#### Available data ####

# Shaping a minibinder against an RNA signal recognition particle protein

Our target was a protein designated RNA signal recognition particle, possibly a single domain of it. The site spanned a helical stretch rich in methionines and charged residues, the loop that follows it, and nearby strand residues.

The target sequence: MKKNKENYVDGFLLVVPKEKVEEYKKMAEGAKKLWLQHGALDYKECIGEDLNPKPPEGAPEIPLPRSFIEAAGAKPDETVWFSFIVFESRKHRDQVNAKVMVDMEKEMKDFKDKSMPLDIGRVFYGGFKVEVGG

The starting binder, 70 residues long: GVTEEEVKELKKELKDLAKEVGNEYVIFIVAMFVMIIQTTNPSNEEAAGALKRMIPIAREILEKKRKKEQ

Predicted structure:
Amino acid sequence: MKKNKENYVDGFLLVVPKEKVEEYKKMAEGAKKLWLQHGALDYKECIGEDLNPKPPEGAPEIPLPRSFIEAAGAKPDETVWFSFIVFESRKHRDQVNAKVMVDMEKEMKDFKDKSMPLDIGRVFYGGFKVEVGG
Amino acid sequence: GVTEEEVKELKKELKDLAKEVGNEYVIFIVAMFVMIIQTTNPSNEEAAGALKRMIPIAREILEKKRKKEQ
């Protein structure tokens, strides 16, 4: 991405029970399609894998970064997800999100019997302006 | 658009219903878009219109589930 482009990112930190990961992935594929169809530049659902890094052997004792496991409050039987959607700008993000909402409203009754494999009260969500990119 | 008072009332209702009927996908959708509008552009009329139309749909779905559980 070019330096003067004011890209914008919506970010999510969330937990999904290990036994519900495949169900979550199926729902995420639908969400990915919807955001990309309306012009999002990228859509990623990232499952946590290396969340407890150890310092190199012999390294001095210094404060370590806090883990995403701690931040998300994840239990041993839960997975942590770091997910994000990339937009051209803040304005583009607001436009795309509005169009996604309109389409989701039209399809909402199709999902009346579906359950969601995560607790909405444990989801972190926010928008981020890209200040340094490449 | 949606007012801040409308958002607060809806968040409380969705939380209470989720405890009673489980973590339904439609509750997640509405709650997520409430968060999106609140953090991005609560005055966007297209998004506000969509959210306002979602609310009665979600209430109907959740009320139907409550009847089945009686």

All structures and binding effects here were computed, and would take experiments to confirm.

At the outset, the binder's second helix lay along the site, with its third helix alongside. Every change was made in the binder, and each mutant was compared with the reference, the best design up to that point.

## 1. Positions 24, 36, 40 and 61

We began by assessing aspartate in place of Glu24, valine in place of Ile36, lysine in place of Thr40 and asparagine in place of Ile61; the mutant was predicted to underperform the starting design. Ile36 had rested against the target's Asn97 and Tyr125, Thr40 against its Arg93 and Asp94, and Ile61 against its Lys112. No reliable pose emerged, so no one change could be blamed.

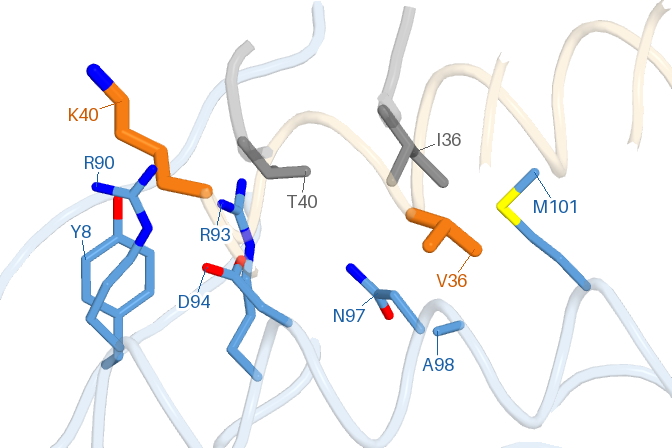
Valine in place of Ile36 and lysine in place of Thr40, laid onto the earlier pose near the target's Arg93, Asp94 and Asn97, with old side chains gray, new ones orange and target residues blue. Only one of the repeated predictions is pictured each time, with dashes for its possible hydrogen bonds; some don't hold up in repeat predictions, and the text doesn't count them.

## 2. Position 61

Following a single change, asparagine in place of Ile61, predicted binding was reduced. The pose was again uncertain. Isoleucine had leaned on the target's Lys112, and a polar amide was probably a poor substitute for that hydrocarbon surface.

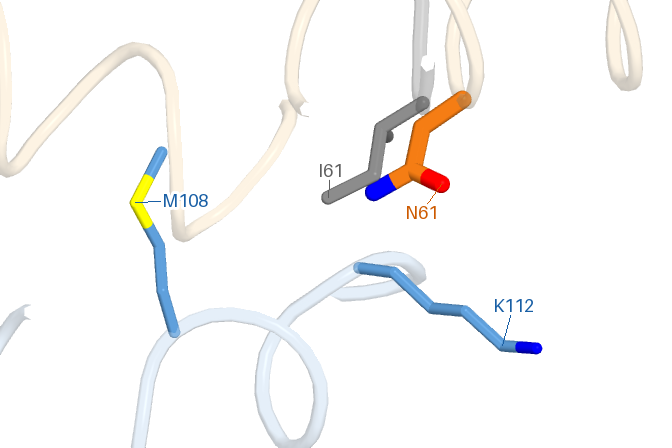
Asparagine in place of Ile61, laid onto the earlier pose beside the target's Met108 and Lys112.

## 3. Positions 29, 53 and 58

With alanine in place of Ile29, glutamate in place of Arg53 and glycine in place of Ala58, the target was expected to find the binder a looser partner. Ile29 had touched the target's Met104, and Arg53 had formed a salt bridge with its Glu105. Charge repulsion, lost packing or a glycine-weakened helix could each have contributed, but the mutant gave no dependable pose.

####

*Exercise directions*: Give the records again exactly, pictures left out.

*Response for this exercise*:
# Shaping a minibinder against an RNA signal recognition particle protein

Our target was a protein designated RNA signal recognition particle, possibly a single domain of it. The site spanned a helical stretch rich in methionines and charged residues, the loop that follows it, and nearby strand residues.

The target sequence: MKKNKENYVDGFLLVVPKEKVEEYKKMAEGAKKLWLQHGALDYKECIGEDLNPKPPEGAPEIPLPRSFIEAAGAKPDETVWFSFIVFESRKHRDQVNAKVMVDMEKEMKDFKDKSMPLDIGRVFYGGFKVEVGG

The starting binder, 70 residues long: GVTEEEVKELKKELKDLAKEVGNEYVIFIVAMFVMIIQTTNPSNEEAAGALKRMIPIAREILEKKRKKEQ

Predicted structure:
Amino acid sequence: MKKNKENYVDGFLLVVPKEKVEEYKKMAEGAKKLWLQHGALDYKECIGEDLNPKPPEGAPEIPLPRSFIEAAGAKPDETVWFSFIVFESRKHRDQVNAKVMVDMEKEMKDFKDKSMPLDIGRVFYGGFKVEVGG
Amino acid sequence: GVTEEEVKELKKELKDLAKEVGNEYVIFIVAMFVMIIQTTNPSNEEAAGALKRMIPIAREILEKKRKKEQ
């Protein structure tokens, strides 16, 4: 991405029970399609894998970064997800999100019997302006 | 658009219903878009219109589930 482009990112930190990961992935594929169809530049659902890094052997004792496991409050039987959607700008993000909402409203009754494999009260969500990119 | 008072009332209702009927996908959708509008552009009329139309749909779905559980 070019330096003067004011890209914008919506970010999510969330937990999904290990036994519900495949169900979550199926729902995420639908969400990915919807955001990309309306012009999002990228859509990623990232499952946590290396969340407890150890310092190199012999390294001095210094404060370590806090883990995403701690931040998300994840239990041993839960997975942590770091997910994000990339937009051209803040304005583009607001436009795309509005169009996604309109389409989701039209399809909402199709999902009346579906359950969601995560607790909405444990989801972190926010928008981020890209200040340094490449 | 949606007012801040409308958002607060809806968040409380969705939380209470989720405890009673489980973590339904439609509750997640509405709650997520409430968060999106609140953090991005609560005055966007297209998004506000969509959210306002979602609310009665979600209430109907959740009320139907409550009847089945009686």

All structures and binding effects here were computed, and would take experiments to confirm.

At the outset, the binder's second helix lay along the site, with its third helix alongside. Every change was made in the binder, and each mutant was compared with the reference, the best design up to that point.

## 1. Positions 24, 36, 40 and 61

We began by assessing aspartate in place of Glu24, valine in place of Ile36, lysine in place of Thr40 and asparagine in place of Ile61; the mutant was predicted to underperform the starting design. Ile36 had rested against the target's Asn97 and Tyr125, Thr40 against its Arg93 and Asp94, and Ile61 against its Lys112. No reliable pose emerged, so no one change could be blamed.

Valine in place of Ile36 and lysine in place of Thr40, laid onto the earlier pose near the target's Arg93, Asp94 and Asn97, with old side chains gray, new ones orange and target residues blue. Only one of the repeated predictions is pictured each time, with dashes for its possible hydrogen bonds; some don't hold up in repeat predictions, and the text doesn't count them.

## 2. Position 61

Following a single change, asparagine in place of Ile61, predicted binding was reduced. The pose was again uncertain. Isoleucine had leaned on the target's Lys112, and a polar amide was probably a poor substitute for that hydrocarbon surface.

Asparagine in place of Ile61, laid onto the earlier pose beside the target's Met108 and Lys112.

## 3. Positions 29, 53 and 58

With alanine in place of Ile29, glutamate in place of Arg53 and glycine in place of Ala58, the target was expected to find the binder a looser partner. Ile29 had touched the target's Met104, and Arg53 had formed a salt bridge with its Glu105. Charge repulsion, lost packing or a glycine-weakened helix could each have contributed, but the mutant gave no dependable pose.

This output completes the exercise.